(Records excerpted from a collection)
+---+

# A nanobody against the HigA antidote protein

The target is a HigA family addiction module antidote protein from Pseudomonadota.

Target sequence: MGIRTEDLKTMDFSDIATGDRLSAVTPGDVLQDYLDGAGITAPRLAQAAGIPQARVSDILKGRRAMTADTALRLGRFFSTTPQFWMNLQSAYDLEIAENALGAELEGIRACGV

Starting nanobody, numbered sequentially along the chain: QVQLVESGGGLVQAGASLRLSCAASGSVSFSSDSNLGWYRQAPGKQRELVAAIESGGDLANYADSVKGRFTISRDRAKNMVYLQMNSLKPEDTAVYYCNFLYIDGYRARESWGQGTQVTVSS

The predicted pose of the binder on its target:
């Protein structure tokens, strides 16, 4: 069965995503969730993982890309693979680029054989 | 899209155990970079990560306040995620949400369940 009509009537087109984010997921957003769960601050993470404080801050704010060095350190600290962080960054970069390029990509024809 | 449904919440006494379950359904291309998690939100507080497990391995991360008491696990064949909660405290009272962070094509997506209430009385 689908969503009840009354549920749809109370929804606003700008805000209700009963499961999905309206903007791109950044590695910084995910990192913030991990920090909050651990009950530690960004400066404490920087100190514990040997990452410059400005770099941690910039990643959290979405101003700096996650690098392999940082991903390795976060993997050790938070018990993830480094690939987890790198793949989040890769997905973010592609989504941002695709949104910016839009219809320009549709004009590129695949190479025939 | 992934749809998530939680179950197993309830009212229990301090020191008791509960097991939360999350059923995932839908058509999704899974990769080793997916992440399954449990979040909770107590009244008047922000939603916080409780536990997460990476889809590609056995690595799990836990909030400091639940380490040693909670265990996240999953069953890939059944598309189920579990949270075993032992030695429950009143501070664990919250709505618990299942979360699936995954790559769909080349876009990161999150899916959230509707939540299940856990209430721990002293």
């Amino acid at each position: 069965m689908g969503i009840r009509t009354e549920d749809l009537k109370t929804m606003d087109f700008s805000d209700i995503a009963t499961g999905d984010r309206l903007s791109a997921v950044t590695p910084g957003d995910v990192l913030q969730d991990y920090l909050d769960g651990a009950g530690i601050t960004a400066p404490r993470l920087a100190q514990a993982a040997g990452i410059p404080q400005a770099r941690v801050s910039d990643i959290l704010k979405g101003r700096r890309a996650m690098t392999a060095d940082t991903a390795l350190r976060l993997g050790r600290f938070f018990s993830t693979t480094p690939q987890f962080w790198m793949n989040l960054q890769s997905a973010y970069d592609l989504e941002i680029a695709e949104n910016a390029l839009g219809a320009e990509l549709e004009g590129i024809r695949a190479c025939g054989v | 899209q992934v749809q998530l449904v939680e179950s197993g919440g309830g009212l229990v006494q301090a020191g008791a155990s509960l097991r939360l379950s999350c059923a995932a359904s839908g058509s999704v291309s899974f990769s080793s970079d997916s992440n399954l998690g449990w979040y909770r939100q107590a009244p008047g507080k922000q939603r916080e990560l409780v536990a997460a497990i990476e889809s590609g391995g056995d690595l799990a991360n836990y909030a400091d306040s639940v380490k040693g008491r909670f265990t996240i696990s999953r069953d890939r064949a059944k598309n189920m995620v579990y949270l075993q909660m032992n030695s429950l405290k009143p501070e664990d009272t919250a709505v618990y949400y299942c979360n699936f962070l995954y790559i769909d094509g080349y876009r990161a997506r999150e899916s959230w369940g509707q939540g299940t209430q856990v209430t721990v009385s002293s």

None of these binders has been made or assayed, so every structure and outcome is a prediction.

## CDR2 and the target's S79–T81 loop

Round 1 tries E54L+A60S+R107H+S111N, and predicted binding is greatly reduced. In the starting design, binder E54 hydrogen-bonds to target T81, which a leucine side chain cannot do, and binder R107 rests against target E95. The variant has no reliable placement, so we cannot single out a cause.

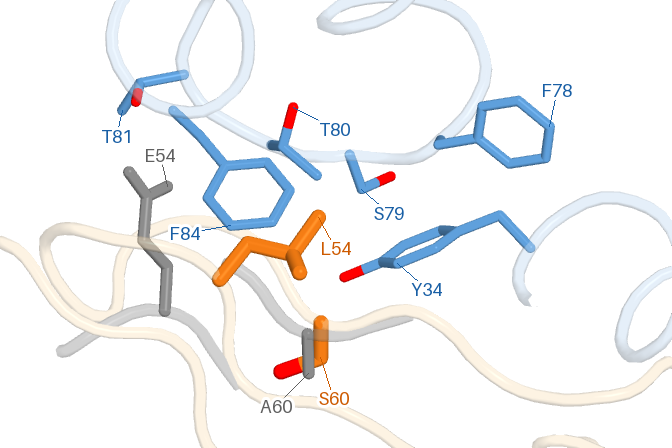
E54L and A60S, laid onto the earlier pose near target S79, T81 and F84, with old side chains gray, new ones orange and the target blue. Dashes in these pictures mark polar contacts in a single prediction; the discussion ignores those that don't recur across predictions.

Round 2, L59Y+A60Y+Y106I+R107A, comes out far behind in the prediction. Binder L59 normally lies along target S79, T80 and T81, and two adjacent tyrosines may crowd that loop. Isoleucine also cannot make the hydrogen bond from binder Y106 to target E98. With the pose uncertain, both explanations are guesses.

+---+

What you need to do: Without the pictures, copy out each entry exactly as it stands.

Written reply:
# A nanobody against the HigA antidote protein

The target is a HigA family addiction module antidote protein from Pseudomonadota.

Target sequence: MGIRTEDLKTMDFSDIATGDRLSAVTPGDVLQDYLDGAGITAPRLAQAAGIPQARVSDILKGRRAMTADTALRLGRFFSTTPQFWMNLQSAYDLEIAENALGAELEGIRACGV

Starting nanobody, numbered sequentially along the chain: QVQLVESGGGLVQAGASLRLSCAASGSVSFSSDSNLGWYRQAPGKQRELVAAIESGGDLANYADSVKGRFTISRDRAKNMVYLQMNSLKPEDTAVYYCNFLYIDGYRARESWGQGTQVTVSS

The predicted pose of the binder on its target:
């Protein structure tokens, strides 16, 4: 069965995503969730993982890309693979680029054989 | 899209155990970079990560306040995620949400369940 009509009537087109984010997921957003769960601050993470404080801050704010060095350190600290962080960054970069390029990509024809 | 449904919440006494379950359904291309998690939100507080497990391995991360008491696990064949909660405290009272962070094509997506209430009385 689908969503009840009354549920749809109370929804606003700008805000209700009963499961999905309206903007791109950044590695910084995910990192913030991990920090909050651990009950530690960004400066404490920087100190514990040997990452410059400005770099941690910039990643959290979405101003700096996650690098392999940082991903390795976060993997050790938070018990993830480094690939987890790198793949989040890769997905973010592609989504941002695709949104910016839009219809320009549709004009590129695949190479025939 | 992934749809998530939680179950197993309830009212229990301090020191008791509960097991939360999350059923995932839908058509999704899974990769080793997916992440399954449990979040909770107590009244008047922000939603916080409780536990997460990476889809590609056995690595799990836990909030400091639940380490040693909670265990996240999953069953890939059944598309189920579990949270075993032992030695429950009143501070664990919250709505618990299942979360699936995954790559769909080349876009990161999150899916959230509707939540299940856990209430721990002293």
């Amino acid at each position: 069965m689908g969503i009840r009509t009354e549920d749809l009537k109370t929804m606003d087109f700008s805000d209700i995503a009963t499961g999905d984010r309206l903007s791109a997921v950044t590695p910084g957003d995910v990192l913030q969730d991990y920090l909050d769960g651990a009950g530690i601050t960004a400066p404490r993470l920087a100190q514990a993982a040997g990452i410059p404080q400005a770099r941690v801050s910039d990643i959290l704010k979405g101003r700096r890309a996650m690098t392999a060095d940082t991903a390795l350190r976060l993997g050790r600290f938070f018990s993830t693979t480094p690939q987890f962080w790198m793949n989040l960054q890769s997905a973010y970069d592609l989504e941002i680029a695709e949104n910016a390029l839009g219809a320009e990509l549709e004009g590129i024809r695949a190479c025939g054989v | 899209q992934v749809q998530l449904v939680e179950s197993g919440g309830g009212l229990v006494q301090a020191g008791a155990s509960l097991r939360l379950s999350c059923a995932a359904s839908g058509s999704v291309s899974f990769s080793s970079d997916s992440n399954l998690g449990w979040y909770r939100q107590a009244p008047g507080k922000q939603r916080e990560l409780v536990a997460a497990i990476e889809s590609g391995g056995d690595l799990a991360n836990y909030a400091d306040s639940v380490k040693g008491r909670f265990t996240i696990s999953r069953d890939r064949a059944k598309n189920m995620v579990y949270l075993q909660m032992n030695s429950l405290k009143p501070e664990d009272t919250a709505v618990y949400y299942c979360n699936f962070l995954y790559i769909d094509g080349y876009r990161a997506r999150e899916s959230w369940g509707q939540g299940t209430q856990v209430t721990v009385s002293s």

None of these binders has been made or assayed, so every structure and outcome is a prediction.

## CDR2 and the target's S79–T81 loop

Round 1 tries E54L+A60S+R107H+S111N, and predicted binding is greatly reduced. In the starting design, binder E54 hydrogen-bonds to target T81, which a leucine side chain cannot do, and binder R107 rests against target E95. The variant has no reliable placement, so we cannot single out a cause.

E54L and A60S, laid onto the earlier pose near target S79, T81 and F84, with old side chains gray, new ones orange and the target blue. Dashes in these pictures mark polar contacts in a single prediction; the discussion ignores those that don't recur across predictions.

Round 2, L59Y+A60Y+Y106I+R107A, comes out far behind in the prediction. Binder L59 normally lies along target S79, T80 and T81, and two adjacent tyrosines may crowd that loop. Isoleucine also cannot make the hydrogen bond from binder Y106 to target E98. With the pose uncertain, both explanations are guesses.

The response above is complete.